In his firm’s lawsuit, Berman also claimed that motorists paid more for new GM vehicles than they should have, had they “known that the manufacturer had gone to such great lengths to hide safety defects.”
It’s difficult to know what the hypothetical buyer of a 2010 Chevy Camaro might have done had all of GM’s safety problems been revealed four years ago. But it is possible to look at what is happening today. And, if anything, the numbers again work in the automaker’s favor. GM’s sales rose 12.6 percent for the first five months of 2014 – ahead of the industry average gain of 11.5 percent.
Kelley Blue Book reports that GM’s average transaction prices – what the typical consumer paid after calculating in discounts and options -- rose to $34,783 in May, second-highest among mainstream makers, from $33,955 a year earlier.

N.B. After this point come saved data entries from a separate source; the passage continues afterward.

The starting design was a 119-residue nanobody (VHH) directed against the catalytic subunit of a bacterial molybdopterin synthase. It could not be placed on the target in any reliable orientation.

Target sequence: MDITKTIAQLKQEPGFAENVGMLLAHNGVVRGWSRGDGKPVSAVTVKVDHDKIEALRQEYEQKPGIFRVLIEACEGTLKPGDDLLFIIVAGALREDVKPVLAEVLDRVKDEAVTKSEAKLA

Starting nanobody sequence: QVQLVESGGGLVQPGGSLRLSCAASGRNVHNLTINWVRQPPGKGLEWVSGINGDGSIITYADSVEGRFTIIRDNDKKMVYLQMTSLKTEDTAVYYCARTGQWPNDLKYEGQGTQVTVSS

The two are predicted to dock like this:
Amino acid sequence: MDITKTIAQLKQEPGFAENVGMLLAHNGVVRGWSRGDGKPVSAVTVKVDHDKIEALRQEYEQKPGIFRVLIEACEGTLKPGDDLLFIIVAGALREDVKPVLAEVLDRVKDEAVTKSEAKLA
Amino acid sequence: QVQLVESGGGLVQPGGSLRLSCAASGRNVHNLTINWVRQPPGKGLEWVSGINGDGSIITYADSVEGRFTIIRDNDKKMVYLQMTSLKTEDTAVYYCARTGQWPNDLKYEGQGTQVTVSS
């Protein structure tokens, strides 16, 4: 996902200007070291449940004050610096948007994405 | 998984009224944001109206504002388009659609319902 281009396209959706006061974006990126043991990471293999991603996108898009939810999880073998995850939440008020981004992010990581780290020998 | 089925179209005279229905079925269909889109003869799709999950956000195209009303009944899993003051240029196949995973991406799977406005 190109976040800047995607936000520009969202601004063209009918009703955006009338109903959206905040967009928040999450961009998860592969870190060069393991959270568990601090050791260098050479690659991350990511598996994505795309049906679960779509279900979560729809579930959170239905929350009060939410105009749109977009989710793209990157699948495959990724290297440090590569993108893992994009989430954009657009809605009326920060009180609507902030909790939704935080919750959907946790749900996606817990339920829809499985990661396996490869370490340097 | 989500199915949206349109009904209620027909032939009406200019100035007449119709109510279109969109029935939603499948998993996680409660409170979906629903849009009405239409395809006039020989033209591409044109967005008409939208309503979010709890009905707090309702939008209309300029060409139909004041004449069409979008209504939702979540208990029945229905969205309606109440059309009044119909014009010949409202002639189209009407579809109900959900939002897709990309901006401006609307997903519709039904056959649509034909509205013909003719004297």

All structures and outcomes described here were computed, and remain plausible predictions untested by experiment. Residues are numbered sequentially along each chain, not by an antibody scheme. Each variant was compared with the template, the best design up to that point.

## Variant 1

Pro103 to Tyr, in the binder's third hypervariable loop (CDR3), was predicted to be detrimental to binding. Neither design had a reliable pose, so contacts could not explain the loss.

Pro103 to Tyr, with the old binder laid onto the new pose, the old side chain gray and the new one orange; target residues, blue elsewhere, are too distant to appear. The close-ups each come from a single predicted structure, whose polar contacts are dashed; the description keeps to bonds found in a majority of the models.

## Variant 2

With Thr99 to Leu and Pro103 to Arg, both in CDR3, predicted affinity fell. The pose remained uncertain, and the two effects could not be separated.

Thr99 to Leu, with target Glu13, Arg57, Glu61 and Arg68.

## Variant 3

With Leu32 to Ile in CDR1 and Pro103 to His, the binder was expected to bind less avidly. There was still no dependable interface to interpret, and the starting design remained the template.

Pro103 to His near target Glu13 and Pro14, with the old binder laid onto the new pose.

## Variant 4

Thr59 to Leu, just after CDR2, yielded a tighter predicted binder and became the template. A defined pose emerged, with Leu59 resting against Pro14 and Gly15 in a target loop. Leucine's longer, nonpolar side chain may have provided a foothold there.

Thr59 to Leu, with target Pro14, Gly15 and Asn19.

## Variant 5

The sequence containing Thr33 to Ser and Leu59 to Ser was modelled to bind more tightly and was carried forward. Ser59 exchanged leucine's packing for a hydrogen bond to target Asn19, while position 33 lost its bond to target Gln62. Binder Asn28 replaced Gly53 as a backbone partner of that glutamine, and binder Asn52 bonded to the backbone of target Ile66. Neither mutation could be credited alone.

Meanwhile the incentives normally used to lure in reluctant buyers, have declined, though GM continues to offer some of the industry’s largest givebacks – as it has for years.
In the Hagens Berman news release, attorney Berman concludes: “GM’s egregious and widely publicized conduct, including the seemingly never-ending and piecemeal nature of GM’s recalls, has so tarnished the affected vehicles that no reasonable consumer would purchase them for what would otherwise be fair market value for the vehicles.”
While it is hard to dispute that GM's corporate image is tarnished, it’s far less apparent that this has translated into any measurable financial loss for owners. If anything, GM cars appear to be commanding strong prices, new or used.
For its part, GM officials declined to comment on the lawsuit. TrueCar’s Scott Painter was far less circumspect. He declared the suit, “opportunistic and despicable,” concluding it is “absolutely without validation and scientific merit.”